Stat Med. 2014 Feb 20;33(4):580-94. doi: 10.1002/sim.5956. Epub 2013 Sep 6.
Impairment caused by Parkinson's disease (PD) is multidimensional (e.g., sensoria, functions, and cognition) and progressive. Its multidimensional nature precludes a single outcome to measure disease progression. Clinical trials of PD use multiple categorical and continuous longitudinal outcomes to assess the treatment effects on overall improvement. A terminal event such as death or dropout can stop the follow-up process. Moreover, the time to the terminal event may be dependent on the multivariate longitudinal measurements. In this article, we consider a joint random-effects model for the correlated outcomes. A multilevel item response theory model is used for the multivariate longitudinal outcomes and a parametric accelerated failure time model is used for the failure time because of the violation of proportional hazard assumption. These two models are linked via random effects. The Bayesian inference via MCMC is implemented in 'BUGS' language. Our proposed method is evaluated by a simulation study and is applied to DATATOP study, a motivating clinical trial to determine if deprenyl slows the progression of PD.

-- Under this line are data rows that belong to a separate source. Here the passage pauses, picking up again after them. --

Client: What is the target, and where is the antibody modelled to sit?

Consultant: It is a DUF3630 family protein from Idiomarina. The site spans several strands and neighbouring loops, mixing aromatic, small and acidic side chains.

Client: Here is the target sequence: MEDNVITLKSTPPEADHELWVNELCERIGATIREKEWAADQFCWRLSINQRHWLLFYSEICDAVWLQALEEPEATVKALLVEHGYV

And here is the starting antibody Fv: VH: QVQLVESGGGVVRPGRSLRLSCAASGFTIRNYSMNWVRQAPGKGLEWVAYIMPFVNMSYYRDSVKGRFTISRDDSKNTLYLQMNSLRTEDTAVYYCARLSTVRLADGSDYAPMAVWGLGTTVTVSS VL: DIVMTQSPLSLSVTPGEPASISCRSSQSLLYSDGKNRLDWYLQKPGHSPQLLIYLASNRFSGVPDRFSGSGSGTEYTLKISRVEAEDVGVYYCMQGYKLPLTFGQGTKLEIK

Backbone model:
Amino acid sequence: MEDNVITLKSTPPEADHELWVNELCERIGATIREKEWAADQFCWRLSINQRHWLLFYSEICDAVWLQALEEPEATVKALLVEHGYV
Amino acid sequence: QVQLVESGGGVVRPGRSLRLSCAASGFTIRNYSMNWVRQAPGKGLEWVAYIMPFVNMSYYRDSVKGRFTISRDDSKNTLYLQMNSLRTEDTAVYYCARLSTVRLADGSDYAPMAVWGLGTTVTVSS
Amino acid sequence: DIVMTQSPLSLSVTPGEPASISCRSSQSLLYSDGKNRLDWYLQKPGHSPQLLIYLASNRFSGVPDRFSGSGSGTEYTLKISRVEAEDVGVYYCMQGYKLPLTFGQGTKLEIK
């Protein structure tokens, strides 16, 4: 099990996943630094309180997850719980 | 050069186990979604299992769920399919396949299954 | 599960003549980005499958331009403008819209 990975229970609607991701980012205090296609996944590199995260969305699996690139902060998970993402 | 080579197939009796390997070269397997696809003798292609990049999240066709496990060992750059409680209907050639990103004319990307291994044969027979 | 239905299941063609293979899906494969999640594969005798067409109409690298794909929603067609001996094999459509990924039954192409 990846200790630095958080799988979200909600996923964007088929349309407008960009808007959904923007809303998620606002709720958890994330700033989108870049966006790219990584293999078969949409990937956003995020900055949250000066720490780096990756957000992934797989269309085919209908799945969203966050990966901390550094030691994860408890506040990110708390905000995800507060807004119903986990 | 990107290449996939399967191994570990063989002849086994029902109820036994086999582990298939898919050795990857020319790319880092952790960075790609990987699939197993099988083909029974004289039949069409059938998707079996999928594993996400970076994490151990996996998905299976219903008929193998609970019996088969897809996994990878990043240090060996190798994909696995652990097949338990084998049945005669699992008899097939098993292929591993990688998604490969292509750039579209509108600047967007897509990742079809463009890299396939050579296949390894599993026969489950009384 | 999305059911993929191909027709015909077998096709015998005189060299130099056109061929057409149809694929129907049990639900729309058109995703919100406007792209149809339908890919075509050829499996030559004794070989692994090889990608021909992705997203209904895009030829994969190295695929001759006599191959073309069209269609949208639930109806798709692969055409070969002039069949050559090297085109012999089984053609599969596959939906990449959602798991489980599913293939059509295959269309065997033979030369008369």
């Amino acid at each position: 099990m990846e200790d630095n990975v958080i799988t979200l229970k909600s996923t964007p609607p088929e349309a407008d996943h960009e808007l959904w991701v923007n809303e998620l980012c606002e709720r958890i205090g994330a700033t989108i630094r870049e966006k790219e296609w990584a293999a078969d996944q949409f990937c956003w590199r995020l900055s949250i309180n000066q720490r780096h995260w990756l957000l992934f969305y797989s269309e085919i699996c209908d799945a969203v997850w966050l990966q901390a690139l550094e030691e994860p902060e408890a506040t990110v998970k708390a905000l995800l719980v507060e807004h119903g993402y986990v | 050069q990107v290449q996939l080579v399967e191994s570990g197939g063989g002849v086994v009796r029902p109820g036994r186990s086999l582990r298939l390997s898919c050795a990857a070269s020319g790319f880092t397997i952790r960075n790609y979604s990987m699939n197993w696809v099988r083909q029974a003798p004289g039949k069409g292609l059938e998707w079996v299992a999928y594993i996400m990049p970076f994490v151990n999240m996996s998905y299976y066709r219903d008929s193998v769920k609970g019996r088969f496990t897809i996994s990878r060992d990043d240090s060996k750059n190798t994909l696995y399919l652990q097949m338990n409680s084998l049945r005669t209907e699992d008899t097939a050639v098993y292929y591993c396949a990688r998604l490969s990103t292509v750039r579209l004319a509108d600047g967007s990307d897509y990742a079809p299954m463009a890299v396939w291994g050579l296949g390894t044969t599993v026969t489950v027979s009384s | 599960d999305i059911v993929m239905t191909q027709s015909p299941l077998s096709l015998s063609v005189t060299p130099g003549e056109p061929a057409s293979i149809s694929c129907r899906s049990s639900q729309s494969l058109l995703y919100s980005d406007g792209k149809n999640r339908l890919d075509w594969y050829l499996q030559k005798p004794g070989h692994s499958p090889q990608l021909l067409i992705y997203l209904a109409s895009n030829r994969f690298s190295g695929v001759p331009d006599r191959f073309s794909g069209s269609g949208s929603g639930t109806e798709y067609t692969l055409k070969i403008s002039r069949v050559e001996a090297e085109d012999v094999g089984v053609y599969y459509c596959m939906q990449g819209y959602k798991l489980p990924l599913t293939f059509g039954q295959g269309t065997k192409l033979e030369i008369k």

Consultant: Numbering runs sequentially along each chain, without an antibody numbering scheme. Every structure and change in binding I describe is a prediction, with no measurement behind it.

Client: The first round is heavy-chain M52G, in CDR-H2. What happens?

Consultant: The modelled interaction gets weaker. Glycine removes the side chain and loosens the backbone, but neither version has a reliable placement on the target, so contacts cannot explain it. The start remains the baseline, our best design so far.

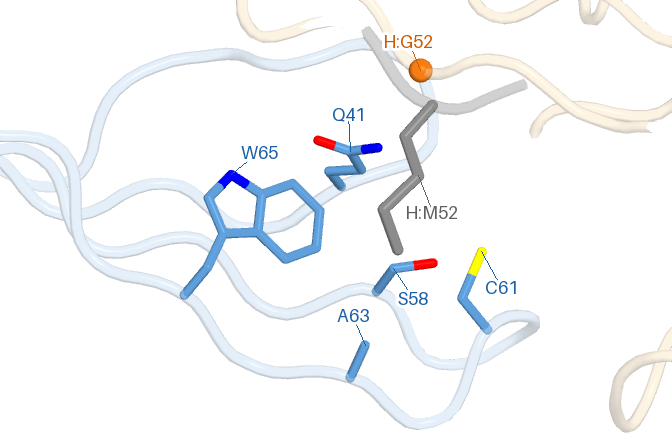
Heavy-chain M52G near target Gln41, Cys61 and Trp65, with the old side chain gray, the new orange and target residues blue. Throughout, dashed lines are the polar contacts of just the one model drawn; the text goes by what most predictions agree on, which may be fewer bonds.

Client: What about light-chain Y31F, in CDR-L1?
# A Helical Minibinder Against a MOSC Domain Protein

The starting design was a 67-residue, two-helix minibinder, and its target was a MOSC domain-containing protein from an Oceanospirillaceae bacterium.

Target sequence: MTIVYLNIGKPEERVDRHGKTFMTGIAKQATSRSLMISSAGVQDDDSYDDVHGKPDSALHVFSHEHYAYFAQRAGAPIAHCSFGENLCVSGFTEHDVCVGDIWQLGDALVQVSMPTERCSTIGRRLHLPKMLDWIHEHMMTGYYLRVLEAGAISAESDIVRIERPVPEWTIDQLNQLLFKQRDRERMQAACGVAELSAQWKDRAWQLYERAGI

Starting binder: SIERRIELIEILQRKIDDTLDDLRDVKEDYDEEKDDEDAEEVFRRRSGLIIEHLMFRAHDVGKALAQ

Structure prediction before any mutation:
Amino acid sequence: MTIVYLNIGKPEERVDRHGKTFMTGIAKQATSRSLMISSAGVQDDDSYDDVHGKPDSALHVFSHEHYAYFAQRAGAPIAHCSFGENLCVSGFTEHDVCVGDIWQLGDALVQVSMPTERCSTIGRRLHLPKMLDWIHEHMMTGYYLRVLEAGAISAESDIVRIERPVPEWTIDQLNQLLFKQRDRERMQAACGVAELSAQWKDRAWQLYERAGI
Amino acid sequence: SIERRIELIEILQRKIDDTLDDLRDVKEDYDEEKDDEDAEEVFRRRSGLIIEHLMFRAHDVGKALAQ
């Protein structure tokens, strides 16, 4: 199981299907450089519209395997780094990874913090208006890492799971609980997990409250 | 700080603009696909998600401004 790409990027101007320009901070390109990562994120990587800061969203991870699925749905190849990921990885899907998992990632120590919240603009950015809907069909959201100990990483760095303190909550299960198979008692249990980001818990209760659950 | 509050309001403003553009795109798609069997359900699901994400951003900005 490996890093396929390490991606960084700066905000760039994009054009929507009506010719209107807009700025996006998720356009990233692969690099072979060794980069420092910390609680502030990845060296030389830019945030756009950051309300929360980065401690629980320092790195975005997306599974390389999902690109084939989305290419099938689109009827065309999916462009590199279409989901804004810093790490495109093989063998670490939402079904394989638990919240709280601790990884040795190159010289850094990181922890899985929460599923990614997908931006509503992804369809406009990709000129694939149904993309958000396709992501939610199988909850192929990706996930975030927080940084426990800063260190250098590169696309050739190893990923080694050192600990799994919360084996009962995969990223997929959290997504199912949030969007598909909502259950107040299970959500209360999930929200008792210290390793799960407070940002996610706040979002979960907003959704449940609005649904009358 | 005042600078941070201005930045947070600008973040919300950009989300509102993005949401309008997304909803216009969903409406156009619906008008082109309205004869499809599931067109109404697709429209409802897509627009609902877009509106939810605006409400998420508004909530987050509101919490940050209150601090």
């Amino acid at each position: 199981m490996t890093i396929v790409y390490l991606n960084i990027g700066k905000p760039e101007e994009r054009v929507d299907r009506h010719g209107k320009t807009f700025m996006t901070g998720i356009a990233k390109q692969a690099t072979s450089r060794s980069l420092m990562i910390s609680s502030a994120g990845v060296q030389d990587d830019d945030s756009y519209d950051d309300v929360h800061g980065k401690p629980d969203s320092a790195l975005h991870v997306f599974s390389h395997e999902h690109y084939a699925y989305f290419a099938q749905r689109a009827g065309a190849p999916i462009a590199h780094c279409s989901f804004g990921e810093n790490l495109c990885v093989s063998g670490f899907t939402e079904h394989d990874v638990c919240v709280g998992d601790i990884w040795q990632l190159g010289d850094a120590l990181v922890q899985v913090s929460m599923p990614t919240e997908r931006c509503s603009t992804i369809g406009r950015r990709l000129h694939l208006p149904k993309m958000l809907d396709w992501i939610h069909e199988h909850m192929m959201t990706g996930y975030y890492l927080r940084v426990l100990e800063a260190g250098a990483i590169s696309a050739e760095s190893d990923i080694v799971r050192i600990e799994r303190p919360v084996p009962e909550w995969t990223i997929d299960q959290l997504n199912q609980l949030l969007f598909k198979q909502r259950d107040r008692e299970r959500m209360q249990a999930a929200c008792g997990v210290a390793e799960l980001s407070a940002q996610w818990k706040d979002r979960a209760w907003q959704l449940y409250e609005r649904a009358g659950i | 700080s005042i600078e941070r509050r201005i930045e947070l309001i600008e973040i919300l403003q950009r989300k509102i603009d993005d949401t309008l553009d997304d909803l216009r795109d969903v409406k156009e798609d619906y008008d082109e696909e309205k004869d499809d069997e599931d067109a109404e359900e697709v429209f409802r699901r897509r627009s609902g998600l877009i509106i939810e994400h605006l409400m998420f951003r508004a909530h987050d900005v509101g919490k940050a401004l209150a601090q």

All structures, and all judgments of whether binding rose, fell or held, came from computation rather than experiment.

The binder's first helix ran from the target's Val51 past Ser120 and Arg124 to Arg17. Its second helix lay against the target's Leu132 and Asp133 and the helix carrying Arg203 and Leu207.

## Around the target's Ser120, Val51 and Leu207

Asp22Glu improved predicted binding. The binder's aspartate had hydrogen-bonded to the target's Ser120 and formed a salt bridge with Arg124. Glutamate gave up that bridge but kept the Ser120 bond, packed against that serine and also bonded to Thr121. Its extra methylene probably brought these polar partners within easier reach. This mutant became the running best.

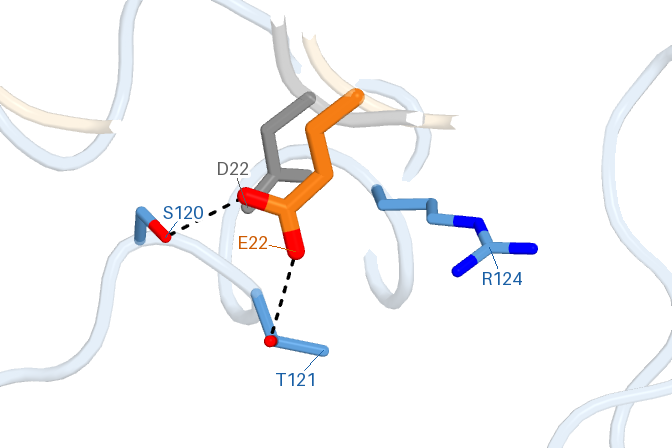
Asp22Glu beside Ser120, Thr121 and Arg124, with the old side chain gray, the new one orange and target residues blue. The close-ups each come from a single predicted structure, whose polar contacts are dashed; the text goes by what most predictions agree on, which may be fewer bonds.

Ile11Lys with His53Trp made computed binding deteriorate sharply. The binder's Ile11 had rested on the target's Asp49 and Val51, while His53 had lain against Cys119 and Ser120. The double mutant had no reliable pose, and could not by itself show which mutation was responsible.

帕金森病(PD)所导致的损害具有多维度性(如感觉、功能和认知方面)且呈进行性发展。其多维度特性使得无法用单一结果来衡量疾病进展。PD的临床试验采用多种分类和连续的纵向结果来评估治疗对整体改善情况的效果。诸如死亡或退出试验等终末事件会中断随访过程。此外,发生终末事件的时间可能取决于多变量纵向测量结果。在本文中,我们考虑针对相关结果的联合随机效应模型。由于违反了比例风险假设,对于多变量纵向结果使用多级项目反应理论模型,对于失效时间则使用参数化加速失效时间模型。这两个模型通过随机效应相联系。通过马尔可夫链蒙特卡罗(MCMC)进行的贝叶斯推断是用“BUGS”语言实现的。我们所提出的方法通过模拟研究进行评估,并应用于DATATOP研究,这是一项旨在确定丙炔苯丙胺是否能减缓PD进展的具有启发性的临床试验。